**ASSIGNMENT:**
Reproduce, without any change, the span of lines from the opening of the records below to the line containing "structure tokens, strides", inclusive.

**TASK INPUTS:**
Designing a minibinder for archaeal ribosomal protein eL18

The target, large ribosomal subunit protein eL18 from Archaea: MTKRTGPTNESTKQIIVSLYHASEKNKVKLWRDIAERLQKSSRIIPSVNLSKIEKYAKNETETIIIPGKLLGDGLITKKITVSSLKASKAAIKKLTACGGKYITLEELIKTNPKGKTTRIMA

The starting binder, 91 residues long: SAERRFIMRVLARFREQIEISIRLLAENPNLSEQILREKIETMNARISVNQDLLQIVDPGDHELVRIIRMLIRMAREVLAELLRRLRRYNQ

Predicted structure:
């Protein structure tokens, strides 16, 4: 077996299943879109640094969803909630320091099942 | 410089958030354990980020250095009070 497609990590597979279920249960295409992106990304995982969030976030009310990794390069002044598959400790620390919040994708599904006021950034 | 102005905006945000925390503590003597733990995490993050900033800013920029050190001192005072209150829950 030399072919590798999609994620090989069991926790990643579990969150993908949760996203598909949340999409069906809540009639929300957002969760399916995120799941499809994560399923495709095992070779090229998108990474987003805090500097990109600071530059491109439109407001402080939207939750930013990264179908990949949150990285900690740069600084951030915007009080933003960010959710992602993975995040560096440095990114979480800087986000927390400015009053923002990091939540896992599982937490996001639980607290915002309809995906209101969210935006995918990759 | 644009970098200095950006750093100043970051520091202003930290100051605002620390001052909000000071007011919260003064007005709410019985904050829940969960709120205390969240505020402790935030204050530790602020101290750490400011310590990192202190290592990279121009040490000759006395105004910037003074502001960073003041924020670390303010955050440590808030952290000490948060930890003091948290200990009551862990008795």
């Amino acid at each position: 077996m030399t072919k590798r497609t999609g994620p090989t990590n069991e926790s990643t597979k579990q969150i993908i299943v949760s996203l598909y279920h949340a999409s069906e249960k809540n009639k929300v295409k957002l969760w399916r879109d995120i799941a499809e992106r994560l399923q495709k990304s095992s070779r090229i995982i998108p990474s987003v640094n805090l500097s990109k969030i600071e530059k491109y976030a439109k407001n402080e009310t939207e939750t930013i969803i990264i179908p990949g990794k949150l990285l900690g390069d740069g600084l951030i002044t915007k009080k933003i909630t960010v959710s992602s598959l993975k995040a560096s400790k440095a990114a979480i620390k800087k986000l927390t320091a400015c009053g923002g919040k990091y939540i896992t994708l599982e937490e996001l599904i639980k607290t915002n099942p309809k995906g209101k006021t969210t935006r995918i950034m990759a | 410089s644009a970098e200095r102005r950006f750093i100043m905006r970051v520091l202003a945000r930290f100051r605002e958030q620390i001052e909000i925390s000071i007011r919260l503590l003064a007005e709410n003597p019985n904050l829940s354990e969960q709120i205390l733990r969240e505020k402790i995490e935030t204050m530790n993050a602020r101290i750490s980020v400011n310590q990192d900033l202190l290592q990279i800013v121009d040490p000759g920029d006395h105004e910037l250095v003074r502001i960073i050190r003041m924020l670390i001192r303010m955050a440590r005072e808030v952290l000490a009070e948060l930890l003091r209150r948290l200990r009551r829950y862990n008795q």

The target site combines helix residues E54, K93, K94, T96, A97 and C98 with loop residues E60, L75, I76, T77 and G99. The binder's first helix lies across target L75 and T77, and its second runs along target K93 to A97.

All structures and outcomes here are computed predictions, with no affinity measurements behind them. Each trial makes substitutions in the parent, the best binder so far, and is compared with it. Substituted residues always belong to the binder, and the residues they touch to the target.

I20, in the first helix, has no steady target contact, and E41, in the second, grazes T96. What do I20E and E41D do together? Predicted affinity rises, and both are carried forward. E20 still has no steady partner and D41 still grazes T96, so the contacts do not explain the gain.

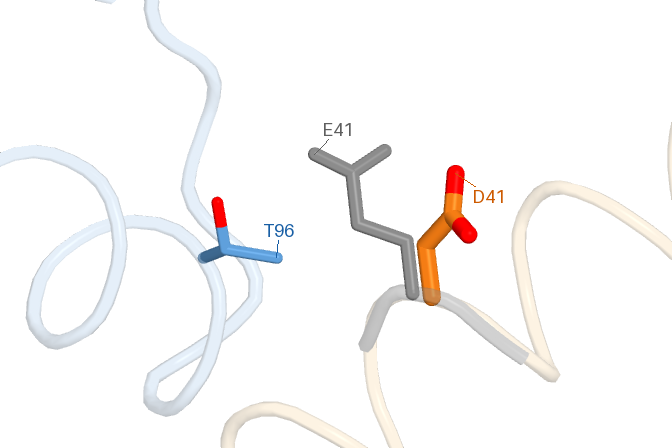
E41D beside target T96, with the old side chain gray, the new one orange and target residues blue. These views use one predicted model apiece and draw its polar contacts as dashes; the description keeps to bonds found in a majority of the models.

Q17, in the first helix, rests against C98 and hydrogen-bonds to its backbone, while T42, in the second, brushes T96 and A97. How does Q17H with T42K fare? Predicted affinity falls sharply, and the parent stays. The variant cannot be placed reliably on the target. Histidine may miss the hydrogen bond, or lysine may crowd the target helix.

**SOLUTION TO THIS EXERCISE:**
Designing a minibinder for archaeal ribosomal protein eL18

The target, large ribosomal subunit protein eL18 from Archaea: MTKRTGPTNESTKQIIVSLYHASEKNKVKLWRDIAERLQKSSRIIPSVNLSKIEKYAKNETETIIIPGKLLGDGLITKKITVSSLKASKAAIKKLTACGGKYITLEELIKTNPKGKTTRIMA

The starting binder, 91 residues long: SAERRFIMRVLARFREQIEISIRLLAENPNLSEQILREKIETMNARISVNQDLLQIVDPGDHELVRIIRMLIRMAREVLAELLRRLRRYNQ

Predicted structure:
């Protein structure tokens, strides 16, 4: 077996299943879109640094969803909630320091099942 | 410089958030354990980020250095009070 497609990590597979279920249960295409992106990304995982969030976030009310990794390069002044598959400790620390919040994708599904006021950034 | 102005905006945000925390503590003597733990995490993050900033800013920029050190001192005072209150829950 030399072919590798999609994620090989069991926790990643579990969150993908949760996203598909949340999409069906809540009639929300957002969760399916995120799941499809994560399923495709095992070779090229998108990474987003805090500097990109600071530059491109439109407001402080939207939750930013990264179908990949949150990285900690740069600084951030915007009080933003960010959710992602993975995040560096440095990114979480800087986000927390400015009053923002990091939540896992599982937490996001639980607290915002309809995906209101969210935006995918990759 | 644009970098200095950006750093100043970051520091202003930290100051605002620390001052909000000071007011919260003064007005709410019985904050829940969960709120205390969240505020402790935030204050530790602020101290750490400011310590990192202190290592990279121009040490000759006395105004910037003074502001960073003041924020670390303010955050440590808030952290000490948060930890003091948290200990009551862990008795």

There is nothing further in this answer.